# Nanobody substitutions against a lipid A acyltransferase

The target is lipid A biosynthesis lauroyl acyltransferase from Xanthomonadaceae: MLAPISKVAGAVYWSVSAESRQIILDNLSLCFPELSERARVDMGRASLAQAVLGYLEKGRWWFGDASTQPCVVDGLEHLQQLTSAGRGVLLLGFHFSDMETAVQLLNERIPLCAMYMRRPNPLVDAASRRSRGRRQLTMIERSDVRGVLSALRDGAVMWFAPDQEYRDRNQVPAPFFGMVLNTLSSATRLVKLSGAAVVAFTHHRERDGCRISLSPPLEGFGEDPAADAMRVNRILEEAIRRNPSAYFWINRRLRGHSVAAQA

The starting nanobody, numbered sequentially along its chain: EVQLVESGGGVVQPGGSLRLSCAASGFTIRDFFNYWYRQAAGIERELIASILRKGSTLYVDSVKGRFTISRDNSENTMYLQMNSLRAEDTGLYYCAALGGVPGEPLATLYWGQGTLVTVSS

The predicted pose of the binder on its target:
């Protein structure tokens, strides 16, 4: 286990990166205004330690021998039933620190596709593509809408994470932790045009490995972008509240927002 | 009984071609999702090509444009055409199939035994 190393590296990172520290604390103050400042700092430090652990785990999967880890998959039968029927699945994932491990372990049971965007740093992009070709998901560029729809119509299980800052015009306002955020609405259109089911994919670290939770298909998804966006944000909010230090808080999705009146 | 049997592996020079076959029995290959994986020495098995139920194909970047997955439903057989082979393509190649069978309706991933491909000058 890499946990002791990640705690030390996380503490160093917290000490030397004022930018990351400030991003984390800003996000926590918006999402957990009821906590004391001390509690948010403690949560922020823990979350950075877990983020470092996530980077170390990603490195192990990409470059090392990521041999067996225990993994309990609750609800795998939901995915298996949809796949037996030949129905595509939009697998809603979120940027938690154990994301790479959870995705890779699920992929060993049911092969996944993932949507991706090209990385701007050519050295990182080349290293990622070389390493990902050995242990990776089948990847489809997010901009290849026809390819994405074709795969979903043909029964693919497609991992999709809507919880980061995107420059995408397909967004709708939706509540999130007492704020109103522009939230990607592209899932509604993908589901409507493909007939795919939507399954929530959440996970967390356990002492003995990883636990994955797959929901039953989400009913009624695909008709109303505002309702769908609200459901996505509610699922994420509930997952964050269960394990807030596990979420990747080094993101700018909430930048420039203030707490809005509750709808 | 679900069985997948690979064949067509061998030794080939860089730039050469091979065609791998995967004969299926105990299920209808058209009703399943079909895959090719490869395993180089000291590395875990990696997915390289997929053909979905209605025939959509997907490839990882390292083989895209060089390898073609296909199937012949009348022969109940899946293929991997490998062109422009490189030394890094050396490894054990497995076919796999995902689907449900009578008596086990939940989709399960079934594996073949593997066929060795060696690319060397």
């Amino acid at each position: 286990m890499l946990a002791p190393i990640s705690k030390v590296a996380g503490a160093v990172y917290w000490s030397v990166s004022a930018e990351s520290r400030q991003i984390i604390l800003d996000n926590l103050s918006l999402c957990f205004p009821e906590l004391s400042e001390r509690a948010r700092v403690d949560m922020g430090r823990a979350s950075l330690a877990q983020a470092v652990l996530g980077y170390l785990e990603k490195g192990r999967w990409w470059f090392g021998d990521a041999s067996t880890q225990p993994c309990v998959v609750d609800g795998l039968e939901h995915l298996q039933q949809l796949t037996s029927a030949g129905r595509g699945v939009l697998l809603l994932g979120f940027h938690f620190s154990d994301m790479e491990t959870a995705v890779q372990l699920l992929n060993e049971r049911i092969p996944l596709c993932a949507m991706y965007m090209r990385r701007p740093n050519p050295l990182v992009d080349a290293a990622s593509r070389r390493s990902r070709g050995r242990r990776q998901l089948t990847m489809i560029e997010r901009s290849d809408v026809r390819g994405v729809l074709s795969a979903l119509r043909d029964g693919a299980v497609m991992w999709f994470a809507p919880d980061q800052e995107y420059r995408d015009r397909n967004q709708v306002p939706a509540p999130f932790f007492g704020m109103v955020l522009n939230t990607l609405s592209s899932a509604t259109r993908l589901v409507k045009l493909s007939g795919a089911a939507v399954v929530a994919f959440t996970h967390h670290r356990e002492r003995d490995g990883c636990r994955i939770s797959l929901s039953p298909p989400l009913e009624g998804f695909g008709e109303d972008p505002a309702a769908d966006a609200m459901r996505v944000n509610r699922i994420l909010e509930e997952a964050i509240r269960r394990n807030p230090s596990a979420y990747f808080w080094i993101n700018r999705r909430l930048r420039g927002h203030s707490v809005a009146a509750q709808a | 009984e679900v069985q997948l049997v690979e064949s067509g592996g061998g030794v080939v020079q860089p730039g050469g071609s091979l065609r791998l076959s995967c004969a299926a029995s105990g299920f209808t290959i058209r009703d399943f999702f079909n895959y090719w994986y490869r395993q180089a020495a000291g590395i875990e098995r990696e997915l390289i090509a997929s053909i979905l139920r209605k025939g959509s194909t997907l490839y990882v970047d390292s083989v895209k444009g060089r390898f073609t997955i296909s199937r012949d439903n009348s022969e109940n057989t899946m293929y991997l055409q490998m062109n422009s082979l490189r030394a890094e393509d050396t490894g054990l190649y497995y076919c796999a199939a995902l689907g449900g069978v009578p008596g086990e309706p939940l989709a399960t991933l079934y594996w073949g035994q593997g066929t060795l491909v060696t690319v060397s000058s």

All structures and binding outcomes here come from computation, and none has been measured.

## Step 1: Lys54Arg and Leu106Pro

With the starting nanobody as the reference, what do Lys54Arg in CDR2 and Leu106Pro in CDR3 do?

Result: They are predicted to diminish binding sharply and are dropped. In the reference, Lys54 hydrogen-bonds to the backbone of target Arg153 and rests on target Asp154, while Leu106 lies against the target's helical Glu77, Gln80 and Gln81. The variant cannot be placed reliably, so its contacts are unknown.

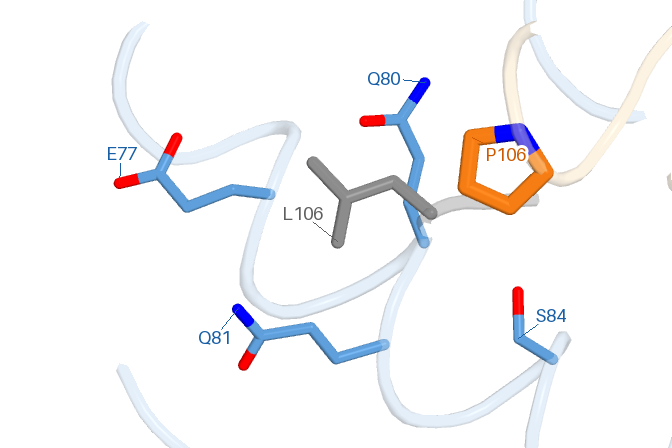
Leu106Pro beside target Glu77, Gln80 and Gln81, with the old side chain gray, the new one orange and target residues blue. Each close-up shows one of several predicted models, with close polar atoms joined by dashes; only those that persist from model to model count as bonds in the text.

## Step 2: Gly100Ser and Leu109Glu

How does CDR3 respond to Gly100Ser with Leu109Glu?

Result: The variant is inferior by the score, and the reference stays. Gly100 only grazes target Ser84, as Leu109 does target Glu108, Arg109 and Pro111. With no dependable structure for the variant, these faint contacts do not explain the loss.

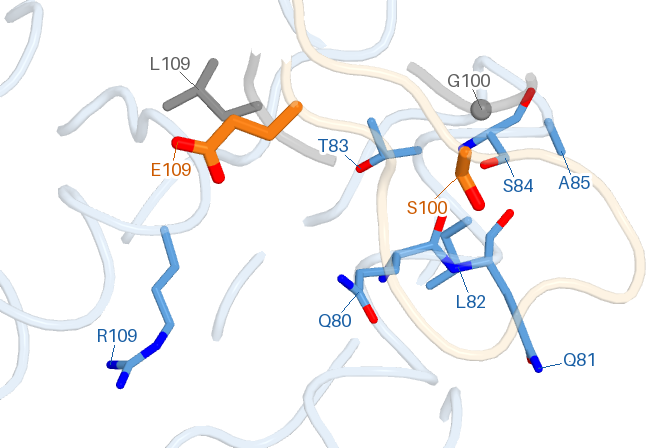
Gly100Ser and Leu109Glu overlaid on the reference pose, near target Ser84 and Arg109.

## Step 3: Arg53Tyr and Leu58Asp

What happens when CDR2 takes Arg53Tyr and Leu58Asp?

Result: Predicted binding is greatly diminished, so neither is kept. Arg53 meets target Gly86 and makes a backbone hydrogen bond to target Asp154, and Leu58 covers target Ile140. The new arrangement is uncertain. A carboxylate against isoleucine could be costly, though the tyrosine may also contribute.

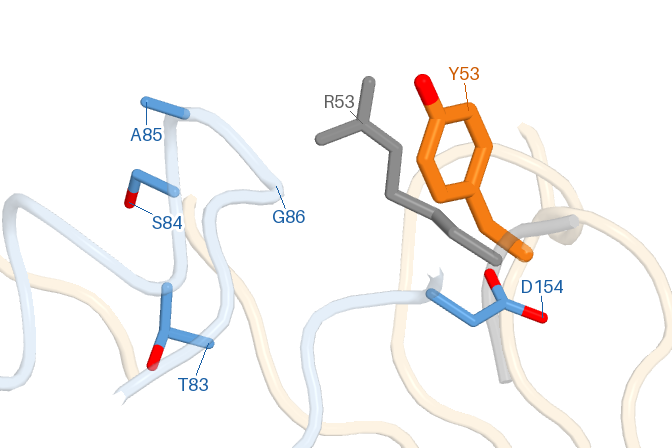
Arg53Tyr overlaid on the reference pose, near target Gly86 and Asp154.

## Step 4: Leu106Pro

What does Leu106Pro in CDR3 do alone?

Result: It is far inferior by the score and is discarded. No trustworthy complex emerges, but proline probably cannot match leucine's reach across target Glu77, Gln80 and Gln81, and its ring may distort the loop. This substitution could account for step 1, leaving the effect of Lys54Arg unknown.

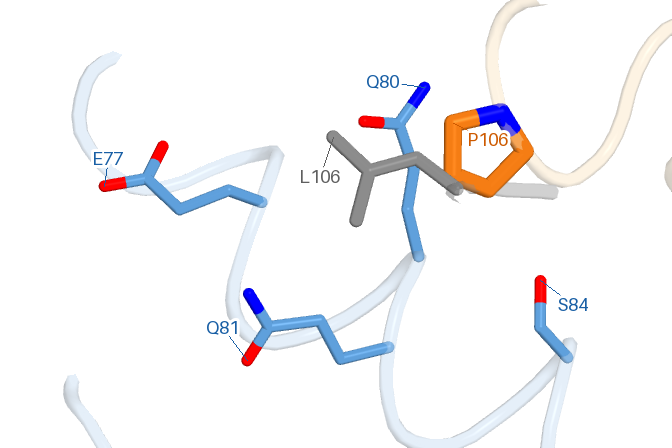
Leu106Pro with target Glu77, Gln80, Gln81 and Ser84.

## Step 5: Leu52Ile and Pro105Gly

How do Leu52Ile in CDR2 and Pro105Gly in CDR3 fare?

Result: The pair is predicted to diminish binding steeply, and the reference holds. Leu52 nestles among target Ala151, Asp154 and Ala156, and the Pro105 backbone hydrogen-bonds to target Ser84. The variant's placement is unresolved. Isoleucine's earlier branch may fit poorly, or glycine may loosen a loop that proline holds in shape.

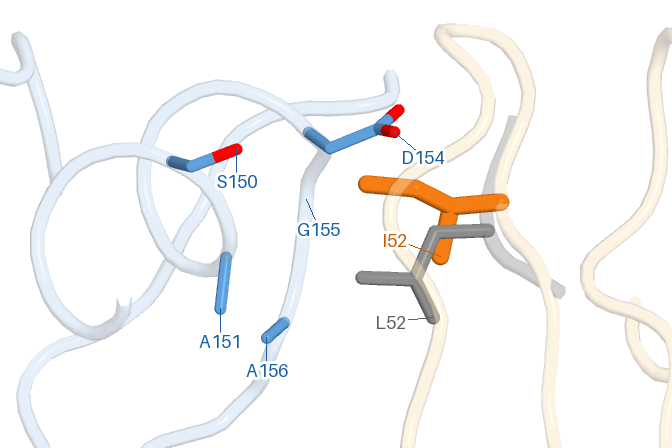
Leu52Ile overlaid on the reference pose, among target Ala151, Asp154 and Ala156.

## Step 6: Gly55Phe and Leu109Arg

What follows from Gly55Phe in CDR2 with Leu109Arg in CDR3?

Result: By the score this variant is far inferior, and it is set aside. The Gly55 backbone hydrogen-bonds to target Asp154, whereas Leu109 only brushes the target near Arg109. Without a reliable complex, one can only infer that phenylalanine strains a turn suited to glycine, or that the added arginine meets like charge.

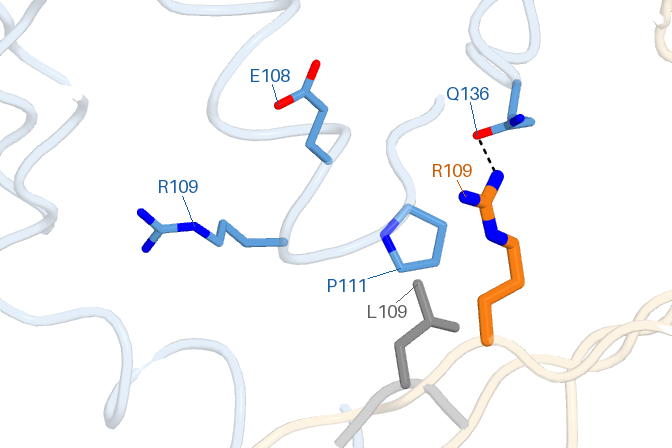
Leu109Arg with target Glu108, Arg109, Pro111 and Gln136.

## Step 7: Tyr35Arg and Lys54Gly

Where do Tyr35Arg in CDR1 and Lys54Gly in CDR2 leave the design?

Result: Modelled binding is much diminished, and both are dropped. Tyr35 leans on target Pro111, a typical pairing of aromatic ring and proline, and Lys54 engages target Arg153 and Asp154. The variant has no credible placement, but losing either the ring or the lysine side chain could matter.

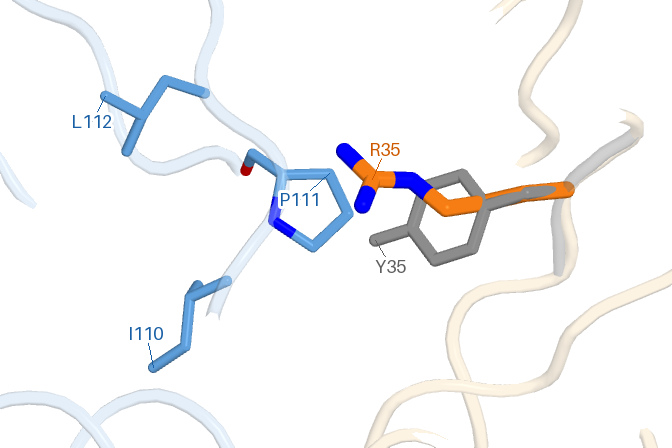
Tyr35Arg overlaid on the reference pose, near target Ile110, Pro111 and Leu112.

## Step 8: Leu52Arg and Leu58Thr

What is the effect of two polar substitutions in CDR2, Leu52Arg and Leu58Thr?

**What you have to do**.
Looking at the listing above, how many of its lines contain the string "overlaid"? Give the number alone.

**Reply**.
4